I have similar views on the f-word (no, not that f-word, the other one). However, I don’t think there are any important works where the use of that word is appropriate, unless it portrays a Brit asking his mate for some relief to his nicotine cravings.
Daniel Schealler says
The only time I mention the word n—-- openly is when I am mentioning the word (I never use it) and have already acquired consent from everyone in the conversation for use it openly.
That said, I find the phrase ‘the N word’ to be cumbersome. If I have to mention the word (I make a habit of avoiding it) I typically pronounce it as n-ah, with a half-beat pause between the syllables. That typically does the job of getting my meaning across as well as self-censoring, and it does it in a way that doesn’t break the flow of the sentence.
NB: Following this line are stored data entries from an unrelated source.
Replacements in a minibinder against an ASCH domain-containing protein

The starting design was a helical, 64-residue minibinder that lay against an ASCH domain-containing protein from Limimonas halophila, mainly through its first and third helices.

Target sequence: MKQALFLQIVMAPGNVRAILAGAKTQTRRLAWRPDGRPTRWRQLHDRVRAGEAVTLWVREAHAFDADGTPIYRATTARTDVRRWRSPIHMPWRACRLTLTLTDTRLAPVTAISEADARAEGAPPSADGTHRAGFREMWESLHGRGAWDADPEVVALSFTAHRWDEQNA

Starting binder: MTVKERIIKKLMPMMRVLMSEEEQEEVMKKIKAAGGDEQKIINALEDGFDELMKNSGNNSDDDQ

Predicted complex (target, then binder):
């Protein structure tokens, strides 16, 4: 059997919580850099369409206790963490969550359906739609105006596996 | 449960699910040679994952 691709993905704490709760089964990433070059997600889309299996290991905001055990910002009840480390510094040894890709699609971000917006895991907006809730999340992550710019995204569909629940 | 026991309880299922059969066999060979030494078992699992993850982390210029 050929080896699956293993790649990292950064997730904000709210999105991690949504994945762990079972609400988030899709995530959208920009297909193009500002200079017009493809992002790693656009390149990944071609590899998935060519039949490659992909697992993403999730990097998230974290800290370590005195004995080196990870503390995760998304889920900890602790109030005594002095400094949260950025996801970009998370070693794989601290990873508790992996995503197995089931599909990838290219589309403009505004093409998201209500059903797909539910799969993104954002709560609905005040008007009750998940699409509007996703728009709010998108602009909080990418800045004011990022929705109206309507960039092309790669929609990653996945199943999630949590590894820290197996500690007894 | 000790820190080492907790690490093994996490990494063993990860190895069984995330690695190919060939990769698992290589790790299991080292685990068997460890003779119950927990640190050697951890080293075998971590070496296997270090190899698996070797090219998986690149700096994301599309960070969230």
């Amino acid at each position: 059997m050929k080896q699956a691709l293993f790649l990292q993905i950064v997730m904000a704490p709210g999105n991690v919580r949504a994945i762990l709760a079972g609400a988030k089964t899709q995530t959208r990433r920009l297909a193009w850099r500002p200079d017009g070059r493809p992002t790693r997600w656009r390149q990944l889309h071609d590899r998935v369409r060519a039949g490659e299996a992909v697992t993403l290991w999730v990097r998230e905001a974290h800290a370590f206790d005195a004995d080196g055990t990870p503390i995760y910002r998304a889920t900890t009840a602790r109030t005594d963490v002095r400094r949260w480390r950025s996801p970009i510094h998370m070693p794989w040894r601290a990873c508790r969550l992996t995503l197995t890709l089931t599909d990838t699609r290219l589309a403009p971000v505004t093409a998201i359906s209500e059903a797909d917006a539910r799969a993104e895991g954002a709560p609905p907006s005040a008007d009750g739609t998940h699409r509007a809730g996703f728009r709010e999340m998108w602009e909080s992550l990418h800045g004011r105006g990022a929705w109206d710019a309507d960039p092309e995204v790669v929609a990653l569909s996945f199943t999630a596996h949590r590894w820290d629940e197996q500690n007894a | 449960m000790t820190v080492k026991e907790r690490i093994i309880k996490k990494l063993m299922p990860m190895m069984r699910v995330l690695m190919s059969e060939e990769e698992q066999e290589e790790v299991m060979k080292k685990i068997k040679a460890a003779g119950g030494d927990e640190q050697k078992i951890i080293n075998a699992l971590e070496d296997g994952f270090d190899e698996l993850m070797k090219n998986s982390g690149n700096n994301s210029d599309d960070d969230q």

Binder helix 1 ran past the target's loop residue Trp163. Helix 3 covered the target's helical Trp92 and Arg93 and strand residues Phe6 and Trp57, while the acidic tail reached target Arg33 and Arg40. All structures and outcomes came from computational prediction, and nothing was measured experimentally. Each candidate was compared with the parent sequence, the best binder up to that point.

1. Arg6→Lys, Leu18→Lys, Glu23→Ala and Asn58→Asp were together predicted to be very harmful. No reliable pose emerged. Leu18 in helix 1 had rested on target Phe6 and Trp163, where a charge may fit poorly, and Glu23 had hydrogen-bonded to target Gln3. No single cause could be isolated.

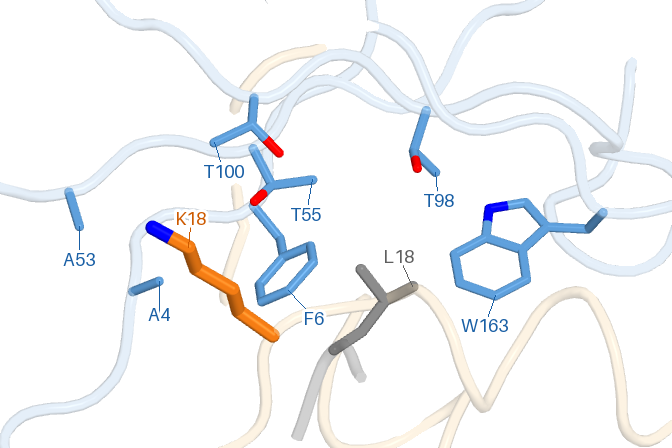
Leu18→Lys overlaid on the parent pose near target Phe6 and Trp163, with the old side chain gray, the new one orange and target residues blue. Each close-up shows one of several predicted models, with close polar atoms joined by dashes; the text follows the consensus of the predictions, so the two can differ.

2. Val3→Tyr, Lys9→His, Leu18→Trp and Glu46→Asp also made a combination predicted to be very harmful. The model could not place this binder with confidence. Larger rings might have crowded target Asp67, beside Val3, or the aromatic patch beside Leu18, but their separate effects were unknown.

I agree with Mano that the word is inherently problematic. It’s appropriate for anyone who is not themselves a target of the word to be extremely hesitant to use it.
Rodney Nelson says
The thing that amazes me about people complaining about Huckleberry Finn is that it’s a strongly anti-racist book. Jim is the only mature adult in the book. He forces Huck to recognize his actions have consequences for other people. Twain, who grew up in antebellum Missouri, was familiar with the widespread racism in the US and wrote a book condemning it.
J. Quinton says
I remember being taught that the N word was bad, and then being shocked at how much my family and friends used it. I’d have to say I “realized” how much they were using it around 12 or 13. I made the realization that it was “ok” since we were all black.
Even if it’s fiction, a period film like Django Unchained I would expect to have a lot of uses of the N word.
Martha says
@Rodney Nelson (#4): coming to that conclusion requires careful reading. I do wish we would spend our energy teaching people to read that carefully rather than fighting over whether a work of art should be redacted to remove offensive words.